[Data entries]

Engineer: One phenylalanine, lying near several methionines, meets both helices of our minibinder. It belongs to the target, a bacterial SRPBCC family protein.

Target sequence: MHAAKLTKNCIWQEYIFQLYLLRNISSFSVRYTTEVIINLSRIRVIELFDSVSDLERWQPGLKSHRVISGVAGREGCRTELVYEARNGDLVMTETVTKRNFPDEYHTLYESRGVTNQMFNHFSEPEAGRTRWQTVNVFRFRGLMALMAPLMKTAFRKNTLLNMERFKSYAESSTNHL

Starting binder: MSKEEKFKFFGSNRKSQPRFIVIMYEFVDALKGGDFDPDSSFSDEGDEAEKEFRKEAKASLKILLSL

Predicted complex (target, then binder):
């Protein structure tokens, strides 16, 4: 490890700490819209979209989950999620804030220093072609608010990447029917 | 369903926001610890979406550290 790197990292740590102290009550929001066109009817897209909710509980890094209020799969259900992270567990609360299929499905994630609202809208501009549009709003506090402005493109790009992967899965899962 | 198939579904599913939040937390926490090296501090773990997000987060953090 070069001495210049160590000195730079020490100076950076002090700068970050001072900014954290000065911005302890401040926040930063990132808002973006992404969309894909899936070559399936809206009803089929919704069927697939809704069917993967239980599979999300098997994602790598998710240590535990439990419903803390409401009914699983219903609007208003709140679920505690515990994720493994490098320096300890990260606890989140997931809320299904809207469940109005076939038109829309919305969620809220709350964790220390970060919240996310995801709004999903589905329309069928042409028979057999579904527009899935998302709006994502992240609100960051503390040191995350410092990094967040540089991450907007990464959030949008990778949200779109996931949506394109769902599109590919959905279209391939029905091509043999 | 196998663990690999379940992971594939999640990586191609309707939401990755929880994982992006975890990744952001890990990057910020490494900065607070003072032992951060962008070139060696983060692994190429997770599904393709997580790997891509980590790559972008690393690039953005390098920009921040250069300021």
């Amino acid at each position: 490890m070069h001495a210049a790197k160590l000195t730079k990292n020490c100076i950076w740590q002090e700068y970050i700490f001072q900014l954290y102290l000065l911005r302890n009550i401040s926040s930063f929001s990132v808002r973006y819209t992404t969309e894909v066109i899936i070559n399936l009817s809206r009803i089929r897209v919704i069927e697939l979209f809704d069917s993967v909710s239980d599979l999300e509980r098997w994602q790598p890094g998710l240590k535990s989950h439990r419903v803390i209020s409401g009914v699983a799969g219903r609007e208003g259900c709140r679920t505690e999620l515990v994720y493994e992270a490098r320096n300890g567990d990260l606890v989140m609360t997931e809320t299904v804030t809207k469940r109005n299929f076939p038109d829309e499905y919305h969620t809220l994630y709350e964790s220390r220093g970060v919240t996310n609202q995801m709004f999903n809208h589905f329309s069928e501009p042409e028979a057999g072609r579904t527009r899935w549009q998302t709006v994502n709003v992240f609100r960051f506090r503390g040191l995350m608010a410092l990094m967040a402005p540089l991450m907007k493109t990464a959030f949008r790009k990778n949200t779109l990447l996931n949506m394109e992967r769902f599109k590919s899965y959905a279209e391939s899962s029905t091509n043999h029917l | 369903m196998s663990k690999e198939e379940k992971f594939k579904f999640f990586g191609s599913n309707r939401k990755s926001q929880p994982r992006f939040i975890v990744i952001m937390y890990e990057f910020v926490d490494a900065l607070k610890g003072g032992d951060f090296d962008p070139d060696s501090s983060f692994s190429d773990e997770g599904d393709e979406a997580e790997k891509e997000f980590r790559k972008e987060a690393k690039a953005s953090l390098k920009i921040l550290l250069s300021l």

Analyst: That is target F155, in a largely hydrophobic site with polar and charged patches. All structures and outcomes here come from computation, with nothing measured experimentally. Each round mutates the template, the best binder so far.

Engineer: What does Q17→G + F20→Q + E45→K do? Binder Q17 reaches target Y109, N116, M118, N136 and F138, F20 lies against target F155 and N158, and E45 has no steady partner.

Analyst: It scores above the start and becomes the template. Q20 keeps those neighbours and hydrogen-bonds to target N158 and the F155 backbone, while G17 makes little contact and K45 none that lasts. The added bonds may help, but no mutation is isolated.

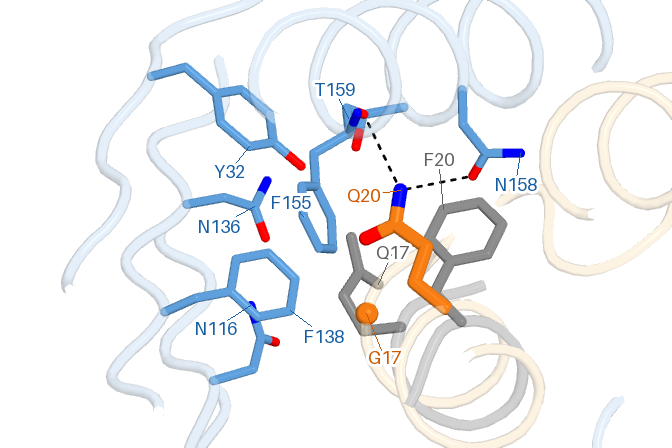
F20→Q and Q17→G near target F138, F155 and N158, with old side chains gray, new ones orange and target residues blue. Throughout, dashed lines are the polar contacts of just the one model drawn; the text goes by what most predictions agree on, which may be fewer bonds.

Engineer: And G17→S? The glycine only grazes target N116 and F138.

** THE PROBLEM **
Reproduce each line above precisely, with no pictures.

** REPLY TO THE EXERCISE **
Engineer: One phenylalanine, lying near several methionines, meets both helices of our minibinder. It belongs to the target, a bacterial SRPBCC family protein.

Target sequence: MHAAKLTKNCIWQEYIFQLYLLRNISSFSVRYTTEVIINLSRIRVIELFDSVSDLERWQPGLKSHRVISGVAGREGCRTELVYEARNGDLVMTETVTKRNFPDEYHTLYESRGVTNQMFNHFSEPEAGRTRWQTVNVFRFRGLMALMAPLMKTAFRKNTLLNMERFKSYAESSTNHL

Starting binder: MSKEEKFKFFGSNRKSQPRFIVIMYEFVDALKGGDFDPDSSFSDEGDEAEKEFRKEAKASLKILLSL

Predicted complex (target, then binder):
């Protein structure tokens, strides 16, 4: 490890700490819209979209989950999620804030220093072609608010990447029917 | 369903926001610890979406550290 790197990292740590102290009550929001066109009817897209909710509980890094209020799969259900992270567990609360299929499905994630609202809208501009549009709003506090402005493109790009992967899965899962 | 198939579904599913939040937390926490090296501090773990997000987060953090 070069001495210049160590000195730079020490100076950076002090700068970050001072900014954290000065911005302890401040926040930063990132808002973006992404969309894909899936070559399936809206009803089929919704069927697939809704069917993967239980599979999300098997994602790598998710240590535990439990419903803390409401009914699983219903609007208003709140679920505690515990994720493994490098320096300890990260606890989140997931809320299904809207469940109005076939038109829309919305969620809220709350964790220390970060919240996310995801709004999903589905329309069928042409028979057999579904527009899935998302709006994502992240609100960051503390040191995350410092990094967040540089991450907007990464959030949008990778949200779109996931949506394109769902599109590919959905279209391939029905091509043999 | 196998663990690999379940992971594939999640990586191609309707939401990755929880994982992006975890990744952001890990990057910020490494900065607070003072032992951060962008070139060696983060692994190429997770599904393709997580790997891509980590790559972008690393690039953005390098920009921040250069300021």
């Amino acid at each position: 490890m070069h001495a210049a790197k160590l000195t730079k990292n020490c100076i950076w740590q002090e700068y970050i700490f001072q900014l954290y102290l000065l911005r302890n009550i401040s926040s930063f929001s990132v808002r973006y819209t992404t969309e894909v066109i899936i070559n399936l009817s809206r009803i089929r897209v919704i069927e697939l979209f809704d069917s993967v909710s239980d599979l999300e509980r098997w994602q790598p890094g998710l240590k535990s989950h439990r419903v803390i209020s409401g009914v699983a799969g219903r609007e208003g259900c709140r679920t505690e999620l515990v994720y493994e992270a490098r320096n300890g567990d990260l606890v989140m609360t997931e809320t299904v804030t809207k469940r109005n299929f076939p038109d829309e499905y919305h969620t809220l994630y709350e964790s220390r220093g970060v919240t996310n609202q995801m709004f999903n809208h589905f329309s069928e501009p042409e028979a057999g072609r579904t527009r899935w549009q998302t709006v994502n709003v992240f609100r960051f506090r503390g040191l995350m608010a410092l990094m967040a402005p540089l991450m907007k493109t990464a959030f949008r790009k990778n949200t779109l990447l996931n949506m394109e992967r769902f599109k590919s899965y959905a279209e391939s899962s029905t091509n043999h029917l | 369903m196998s663990k690999e198939e379940k992971f594939k579904f999640f990586g191609s599913n309707r939401k990755s926001q929880p994982r992006f939040i975890v990744i952001m937390y890990e990057f910020v926490d490494a900065l607070k610890g003072g032992d951060f090296d962008p070139d060696s501090s983060f692994s190429d773990e997770g599904d393709e979406a997580e790997k891509e997000f980590r790559k972008e987060a690393k690039a953005s953090l390098k920009i921040l550290l250069s300021l």

Analyst: That is target F155, in a largely hydrophobic site with polar and charged patches. All structures and outcomes here come from computation, with nothing measured experimentally. Each round mutates the template, the best binder so far.

Engineer: What does Q17→G + F20→Q + E45→K do? Binder Q17 reaches target Y109, N116, M118, N136 and F138, F20 lies against target F155 and N158, and E45 has no steady partner.

Analyst: It scores above the start and becomes the template. Q20 keeps those neighbours and hydrogen-bonds to target N158 and the F155 backbone, while G17 makes little contact and K45 none that lasts. The added bonds may help, but no mutation is isolated.

F20→Q and Q17→G near target F138, F155 and N158, with old side chains gray, new ones orange and target residues blue. Throughout, dashed lines are the polar contacts of just the one model drawn; the text goes by what most predictions agree on, which may be fewer bonds.

Engineer: And G17→S? The glycine only grazes target N116 and F138.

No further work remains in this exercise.